Personal details
- Born: 1913 Tel Aviv, Ottoman Empire
- Died: 2004 (aged 90–91)
- Party: Palestine Communist Party; Mapam;
- Occupation: Teacher

= Simha Tzabari =

Israeli politician (1913–2004)

Simha Tzabari (שמחה צברי; 1913–2004) was an Israeli politician who served as a member of the central committee of the Palestine Communist Party.

==Early life and education==
Tzabari was born in Tel Aviv in 1913, and her parents were Yemenite Jewish workers. She had five siblings, including Rahel. She attended Yehieli Girls School in the Neve Tzedek neighborhood of Tel Aviv. During her studies she became a revolutionary and was trained at the Communist University of the Toilers of the East in Moscow in the early 1930s. At age 21 she became a member of the central committee of the Palestinian Communist Party.

==Career and activities==
Tzabari worked at a factory and was a member of the Communist Youth League.
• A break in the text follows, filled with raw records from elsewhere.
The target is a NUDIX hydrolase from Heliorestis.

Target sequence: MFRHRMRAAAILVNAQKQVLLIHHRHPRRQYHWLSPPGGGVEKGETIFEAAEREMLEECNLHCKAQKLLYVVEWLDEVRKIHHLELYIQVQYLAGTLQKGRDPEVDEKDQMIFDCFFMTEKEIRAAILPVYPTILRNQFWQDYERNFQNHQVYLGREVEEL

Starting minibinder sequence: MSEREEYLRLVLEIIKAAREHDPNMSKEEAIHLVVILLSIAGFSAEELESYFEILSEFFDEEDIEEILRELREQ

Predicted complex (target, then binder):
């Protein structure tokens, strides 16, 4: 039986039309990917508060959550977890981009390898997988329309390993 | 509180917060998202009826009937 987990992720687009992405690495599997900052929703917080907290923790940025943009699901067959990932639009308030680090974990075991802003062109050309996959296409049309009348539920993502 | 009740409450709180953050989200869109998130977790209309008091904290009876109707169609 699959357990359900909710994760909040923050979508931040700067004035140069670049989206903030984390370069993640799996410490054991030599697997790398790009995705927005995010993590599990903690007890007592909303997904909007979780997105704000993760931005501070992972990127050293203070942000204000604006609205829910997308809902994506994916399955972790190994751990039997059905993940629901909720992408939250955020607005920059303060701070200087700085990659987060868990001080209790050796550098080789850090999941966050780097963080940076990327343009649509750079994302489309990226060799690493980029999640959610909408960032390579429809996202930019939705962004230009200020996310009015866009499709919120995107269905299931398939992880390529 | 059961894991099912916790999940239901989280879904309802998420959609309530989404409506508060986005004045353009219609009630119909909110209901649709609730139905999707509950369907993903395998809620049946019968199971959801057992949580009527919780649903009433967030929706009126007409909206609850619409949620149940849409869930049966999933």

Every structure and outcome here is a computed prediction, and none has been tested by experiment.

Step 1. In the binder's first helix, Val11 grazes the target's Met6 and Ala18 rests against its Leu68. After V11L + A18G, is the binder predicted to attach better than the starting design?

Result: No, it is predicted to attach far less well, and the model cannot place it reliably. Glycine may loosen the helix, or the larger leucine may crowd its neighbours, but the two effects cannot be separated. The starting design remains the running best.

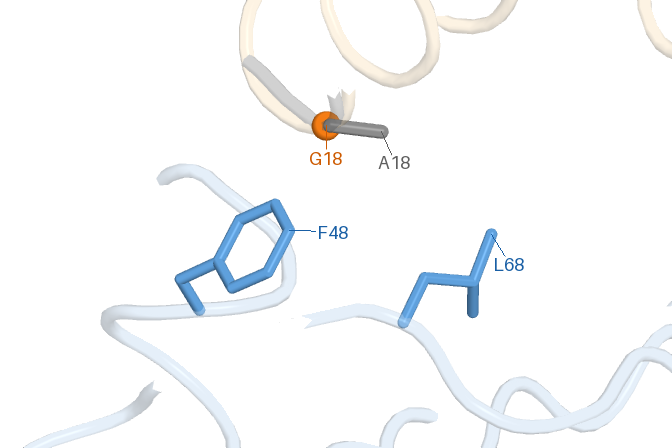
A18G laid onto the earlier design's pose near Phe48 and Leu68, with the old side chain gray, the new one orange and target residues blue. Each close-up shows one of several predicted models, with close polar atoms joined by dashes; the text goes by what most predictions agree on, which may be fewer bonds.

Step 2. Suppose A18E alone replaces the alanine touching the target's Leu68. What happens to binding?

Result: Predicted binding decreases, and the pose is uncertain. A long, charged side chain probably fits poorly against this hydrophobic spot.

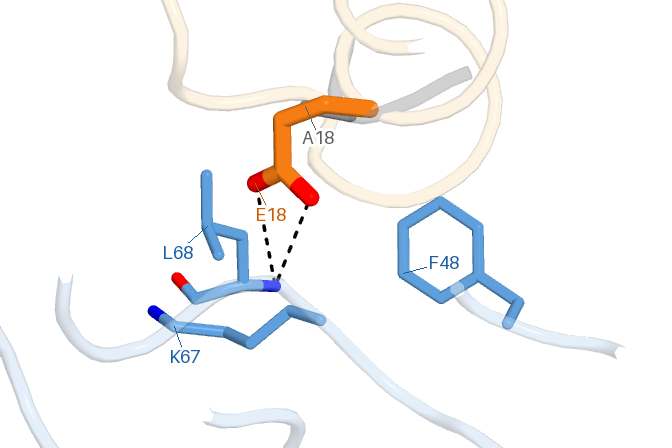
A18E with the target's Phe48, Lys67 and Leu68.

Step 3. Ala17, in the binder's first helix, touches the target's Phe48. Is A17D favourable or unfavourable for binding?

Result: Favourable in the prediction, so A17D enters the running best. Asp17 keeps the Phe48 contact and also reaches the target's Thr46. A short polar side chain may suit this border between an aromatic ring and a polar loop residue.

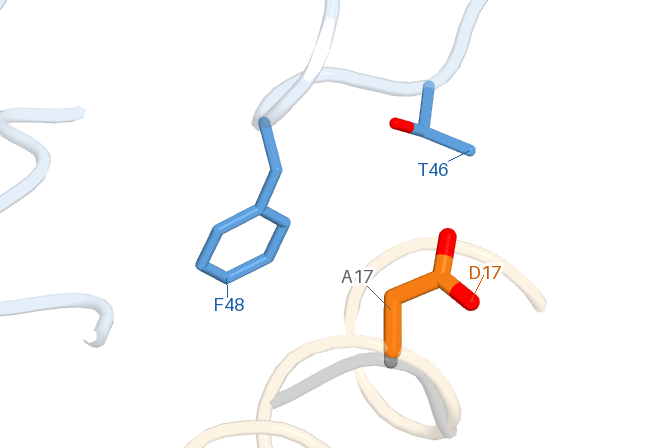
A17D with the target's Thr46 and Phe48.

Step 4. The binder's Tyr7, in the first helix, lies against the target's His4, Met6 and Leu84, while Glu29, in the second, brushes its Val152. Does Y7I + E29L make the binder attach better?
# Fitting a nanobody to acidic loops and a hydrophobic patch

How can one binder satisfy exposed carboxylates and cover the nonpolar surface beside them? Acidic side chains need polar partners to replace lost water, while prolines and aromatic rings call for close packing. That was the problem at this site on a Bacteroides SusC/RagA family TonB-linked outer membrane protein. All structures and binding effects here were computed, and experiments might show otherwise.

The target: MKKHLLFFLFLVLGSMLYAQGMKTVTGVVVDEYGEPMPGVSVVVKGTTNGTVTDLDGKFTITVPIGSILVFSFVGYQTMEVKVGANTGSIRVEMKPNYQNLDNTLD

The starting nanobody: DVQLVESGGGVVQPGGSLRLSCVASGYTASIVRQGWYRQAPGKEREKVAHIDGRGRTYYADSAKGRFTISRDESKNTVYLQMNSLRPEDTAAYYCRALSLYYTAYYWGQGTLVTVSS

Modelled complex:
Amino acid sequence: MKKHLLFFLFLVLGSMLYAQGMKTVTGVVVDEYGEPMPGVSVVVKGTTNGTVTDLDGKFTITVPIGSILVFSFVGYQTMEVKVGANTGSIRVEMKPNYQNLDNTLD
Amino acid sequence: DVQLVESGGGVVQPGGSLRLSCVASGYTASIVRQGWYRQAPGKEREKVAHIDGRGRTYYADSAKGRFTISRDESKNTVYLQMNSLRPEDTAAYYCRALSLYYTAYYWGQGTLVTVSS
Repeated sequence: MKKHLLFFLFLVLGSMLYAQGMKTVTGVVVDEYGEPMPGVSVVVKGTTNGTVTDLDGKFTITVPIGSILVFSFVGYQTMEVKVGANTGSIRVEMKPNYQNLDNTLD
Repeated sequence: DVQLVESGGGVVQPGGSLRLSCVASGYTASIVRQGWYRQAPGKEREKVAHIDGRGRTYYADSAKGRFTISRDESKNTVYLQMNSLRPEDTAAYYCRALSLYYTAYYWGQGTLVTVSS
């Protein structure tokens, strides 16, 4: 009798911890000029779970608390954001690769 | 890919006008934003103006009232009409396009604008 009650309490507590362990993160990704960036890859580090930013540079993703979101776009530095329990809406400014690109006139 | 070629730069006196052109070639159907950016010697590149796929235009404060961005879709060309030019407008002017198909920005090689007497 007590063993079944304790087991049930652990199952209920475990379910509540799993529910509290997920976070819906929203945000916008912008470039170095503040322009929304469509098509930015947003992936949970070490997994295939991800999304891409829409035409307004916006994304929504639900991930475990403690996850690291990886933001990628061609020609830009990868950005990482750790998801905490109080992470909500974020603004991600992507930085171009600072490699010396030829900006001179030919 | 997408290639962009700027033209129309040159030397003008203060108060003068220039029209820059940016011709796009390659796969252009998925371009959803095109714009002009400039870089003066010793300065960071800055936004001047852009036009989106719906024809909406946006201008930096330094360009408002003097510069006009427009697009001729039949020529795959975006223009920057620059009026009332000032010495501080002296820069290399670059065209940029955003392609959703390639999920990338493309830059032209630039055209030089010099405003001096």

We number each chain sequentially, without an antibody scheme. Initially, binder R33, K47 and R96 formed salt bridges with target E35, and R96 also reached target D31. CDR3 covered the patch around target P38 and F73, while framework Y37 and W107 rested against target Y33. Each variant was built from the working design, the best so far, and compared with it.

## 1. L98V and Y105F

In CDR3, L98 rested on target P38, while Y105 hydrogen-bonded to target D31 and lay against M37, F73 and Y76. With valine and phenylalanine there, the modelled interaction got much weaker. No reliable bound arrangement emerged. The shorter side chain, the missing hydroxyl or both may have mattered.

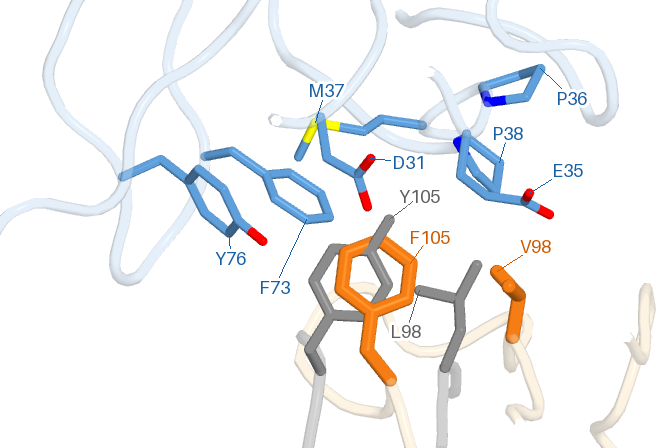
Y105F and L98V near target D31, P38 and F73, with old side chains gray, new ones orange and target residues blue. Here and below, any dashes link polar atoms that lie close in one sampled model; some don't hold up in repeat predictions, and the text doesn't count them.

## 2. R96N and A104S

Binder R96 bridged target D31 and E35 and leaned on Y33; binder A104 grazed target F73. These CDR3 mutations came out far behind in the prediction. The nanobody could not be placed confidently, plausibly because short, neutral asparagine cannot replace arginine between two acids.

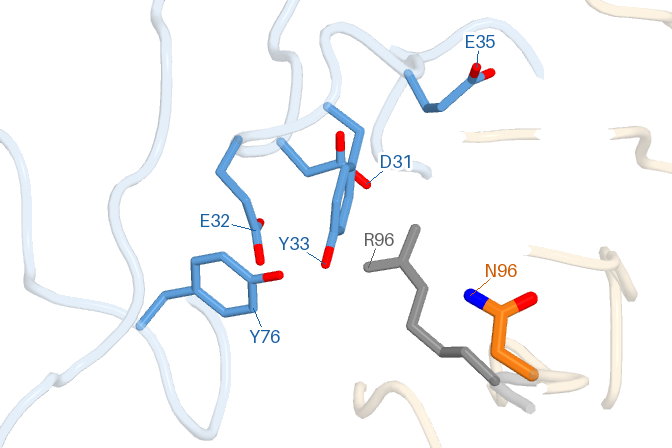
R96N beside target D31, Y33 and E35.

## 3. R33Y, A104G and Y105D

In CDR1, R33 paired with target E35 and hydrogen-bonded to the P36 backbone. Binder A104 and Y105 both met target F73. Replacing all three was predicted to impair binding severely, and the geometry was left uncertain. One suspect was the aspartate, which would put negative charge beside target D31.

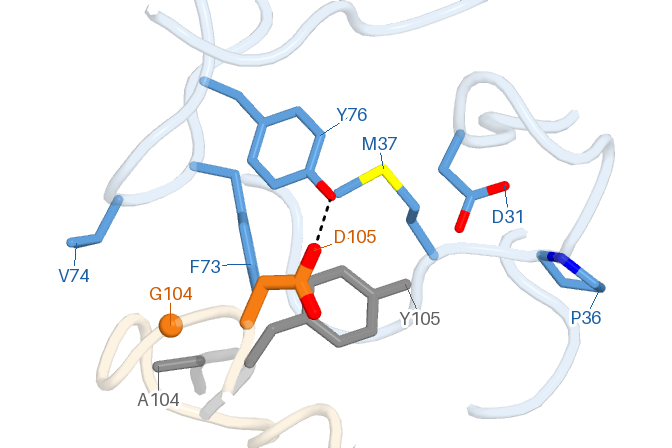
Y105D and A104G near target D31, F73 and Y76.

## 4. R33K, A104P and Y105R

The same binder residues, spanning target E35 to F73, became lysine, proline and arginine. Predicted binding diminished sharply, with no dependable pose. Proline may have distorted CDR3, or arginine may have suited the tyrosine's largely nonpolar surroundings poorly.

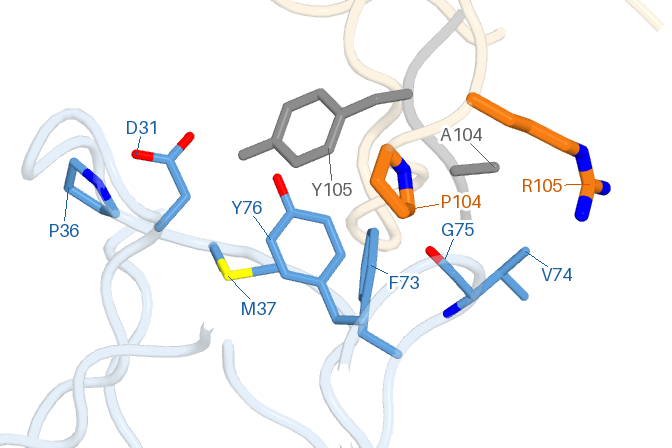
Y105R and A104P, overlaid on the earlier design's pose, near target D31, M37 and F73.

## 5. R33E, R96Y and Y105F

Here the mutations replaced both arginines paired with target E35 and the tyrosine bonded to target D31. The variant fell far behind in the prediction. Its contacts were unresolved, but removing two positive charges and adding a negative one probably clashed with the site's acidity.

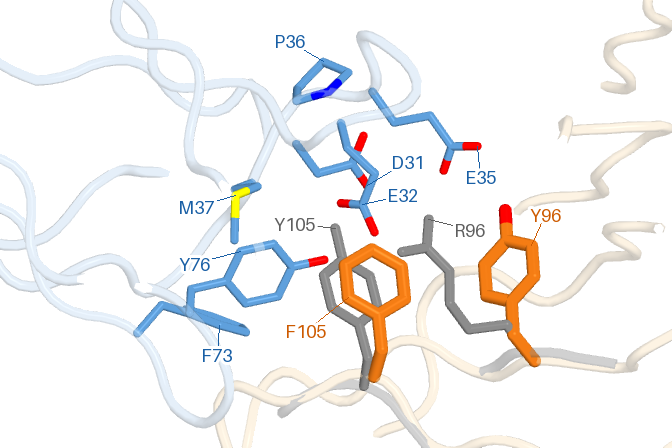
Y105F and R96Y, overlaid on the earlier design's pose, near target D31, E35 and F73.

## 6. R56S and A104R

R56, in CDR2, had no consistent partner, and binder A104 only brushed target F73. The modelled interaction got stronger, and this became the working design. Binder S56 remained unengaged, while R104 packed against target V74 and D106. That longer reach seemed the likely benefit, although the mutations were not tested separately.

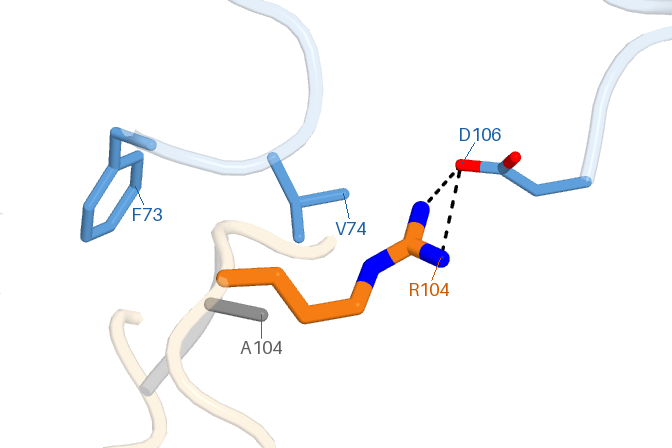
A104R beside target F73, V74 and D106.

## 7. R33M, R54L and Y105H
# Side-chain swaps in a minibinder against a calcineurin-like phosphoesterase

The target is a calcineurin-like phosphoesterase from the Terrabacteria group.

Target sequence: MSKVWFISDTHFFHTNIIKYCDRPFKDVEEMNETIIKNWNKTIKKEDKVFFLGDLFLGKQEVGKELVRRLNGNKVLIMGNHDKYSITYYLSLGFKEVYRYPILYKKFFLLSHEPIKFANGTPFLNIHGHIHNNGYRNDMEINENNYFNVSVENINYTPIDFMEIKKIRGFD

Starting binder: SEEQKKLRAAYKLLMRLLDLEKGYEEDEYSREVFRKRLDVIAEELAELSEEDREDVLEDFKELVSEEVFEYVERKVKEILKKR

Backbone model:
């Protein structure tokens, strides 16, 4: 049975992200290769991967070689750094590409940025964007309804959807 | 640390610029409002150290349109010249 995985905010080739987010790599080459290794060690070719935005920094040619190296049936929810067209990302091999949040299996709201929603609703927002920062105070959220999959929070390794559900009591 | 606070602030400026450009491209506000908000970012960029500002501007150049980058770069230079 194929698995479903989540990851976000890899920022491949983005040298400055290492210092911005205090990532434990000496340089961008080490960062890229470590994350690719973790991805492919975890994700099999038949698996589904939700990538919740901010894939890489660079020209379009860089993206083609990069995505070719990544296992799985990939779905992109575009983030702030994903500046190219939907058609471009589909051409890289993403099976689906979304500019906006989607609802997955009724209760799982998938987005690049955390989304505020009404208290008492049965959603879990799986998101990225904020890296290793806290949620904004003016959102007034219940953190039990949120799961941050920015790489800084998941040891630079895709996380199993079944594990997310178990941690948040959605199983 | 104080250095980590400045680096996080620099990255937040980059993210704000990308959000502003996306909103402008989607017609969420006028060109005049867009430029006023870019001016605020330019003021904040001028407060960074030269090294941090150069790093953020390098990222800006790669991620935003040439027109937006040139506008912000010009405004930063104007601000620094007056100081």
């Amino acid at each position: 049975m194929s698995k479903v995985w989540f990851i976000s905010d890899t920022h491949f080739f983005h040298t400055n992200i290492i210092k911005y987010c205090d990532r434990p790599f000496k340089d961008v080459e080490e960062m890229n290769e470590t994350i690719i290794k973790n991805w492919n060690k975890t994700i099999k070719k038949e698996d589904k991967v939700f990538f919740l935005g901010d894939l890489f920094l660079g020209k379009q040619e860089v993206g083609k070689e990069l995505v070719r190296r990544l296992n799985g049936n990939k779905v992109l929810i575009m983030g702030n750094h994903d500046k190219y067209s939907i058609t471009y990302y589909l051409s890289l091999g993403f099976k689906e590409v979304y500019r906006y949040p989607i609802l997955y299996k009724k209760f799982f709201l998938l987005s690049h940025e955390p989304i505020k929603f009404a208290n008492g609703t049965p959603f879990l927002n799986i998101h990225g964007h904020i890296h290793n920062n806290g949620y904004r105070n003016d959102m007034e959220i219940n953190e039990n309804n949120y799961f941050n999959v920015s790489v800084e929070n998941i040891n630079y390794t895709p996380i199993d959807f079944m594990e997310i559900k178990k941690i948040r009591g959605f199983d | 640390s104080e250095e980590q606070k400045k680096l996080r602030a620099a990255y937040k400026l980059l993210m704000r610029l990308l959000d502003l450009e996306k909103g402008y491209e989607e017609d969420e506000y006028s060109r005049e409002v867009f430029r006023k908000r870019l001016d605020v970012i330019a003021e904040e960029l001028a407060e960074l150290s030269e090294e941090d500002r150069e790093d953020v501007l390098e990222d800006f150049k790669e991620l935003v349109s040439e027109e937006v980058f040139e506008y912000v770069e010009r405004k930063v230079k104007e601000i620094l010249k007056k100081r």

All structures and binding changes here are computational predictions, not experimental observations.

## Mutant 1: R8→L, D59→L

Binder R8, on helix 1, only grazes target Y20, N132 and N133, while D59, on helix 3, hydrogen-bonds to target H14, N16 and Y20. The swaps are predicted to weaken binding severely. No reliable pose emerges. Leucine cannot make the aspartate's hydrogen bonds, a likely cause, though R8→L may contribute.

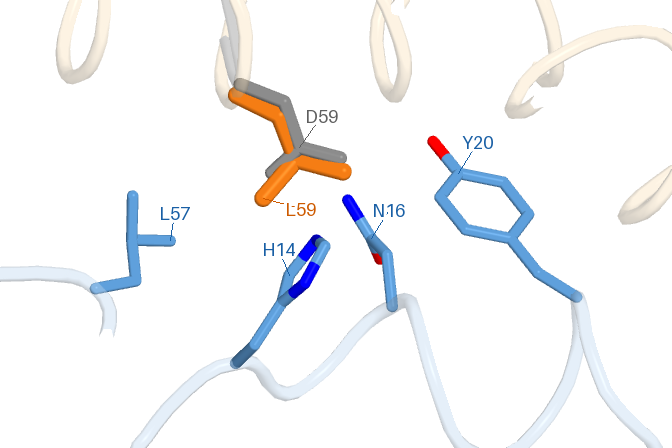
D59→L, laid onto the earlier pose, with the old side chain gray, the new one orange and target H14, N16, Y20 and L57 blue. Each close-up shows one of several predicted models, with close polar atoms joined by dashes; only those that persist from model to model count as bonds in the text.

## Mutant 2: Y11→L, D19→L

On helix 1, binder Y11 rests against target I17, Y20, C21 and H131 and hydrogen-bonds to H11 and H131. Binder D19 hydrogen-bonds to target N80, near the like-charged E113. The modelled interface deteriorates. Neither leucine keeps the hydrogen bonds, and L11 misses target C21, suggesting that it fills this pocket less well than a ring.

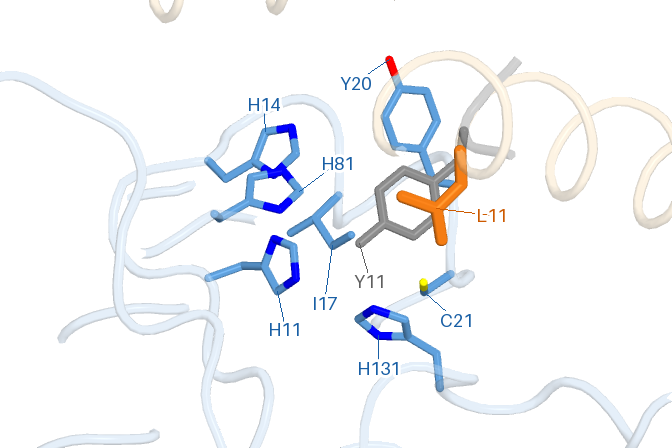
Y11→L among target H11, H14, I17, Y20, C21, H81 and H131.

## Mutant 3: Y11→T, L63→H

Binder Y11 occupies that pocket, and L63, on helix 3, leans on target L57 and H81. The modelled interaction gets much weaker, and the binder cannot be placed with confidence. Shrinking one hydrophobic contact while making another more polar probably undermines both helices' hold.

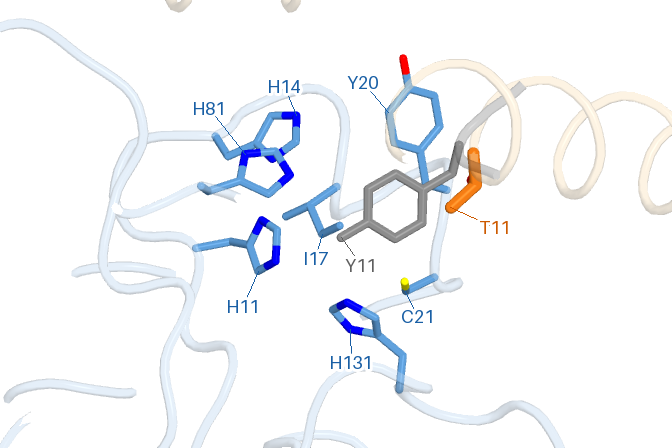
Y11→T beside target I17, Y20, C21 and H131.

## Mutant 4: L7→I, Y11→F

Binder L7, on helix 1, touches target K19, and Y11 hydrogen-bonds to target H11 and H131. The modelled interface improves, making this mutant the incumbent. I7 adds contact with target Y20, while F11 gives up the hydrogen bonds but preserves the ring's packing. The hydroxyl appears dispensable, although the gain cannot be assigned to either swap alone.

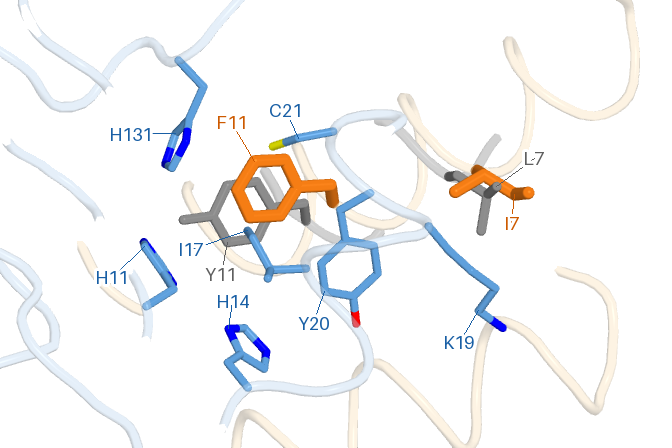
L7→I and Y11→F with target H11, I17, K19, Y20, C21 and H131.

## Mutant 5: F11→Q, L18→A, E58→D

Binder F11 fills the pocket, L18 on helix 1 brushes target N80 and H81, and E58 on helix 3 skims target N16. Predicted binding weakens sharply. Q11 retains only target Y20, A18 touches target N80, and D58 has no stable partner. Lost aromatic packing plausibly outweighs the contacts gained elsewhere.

She launched the Jewish branch of the Palestine Communist Party to organize activities in the cities of Jerusalem, Haifa, and Tel Aviv. However, it was closed in 1939 due to the conflicts between the group and the leadership of the party. In the 1940s she continued to be one of the leading members of the party. Following the establishment of Israel in 1948 she joined the leftist political party Mapam. She retired from politics in 1954 and attended a high school obtaining a diploma. She worked as a teacher of Arabic at a school in Ramla.

==Personal life and death==
Tzabari did not get married and had no children. She had an affair with Radwan Al Hilu, general secretary of the Palestine Communist Party.

She was diagnosed with Alzheimer's disease in 2002 and died in October 2004.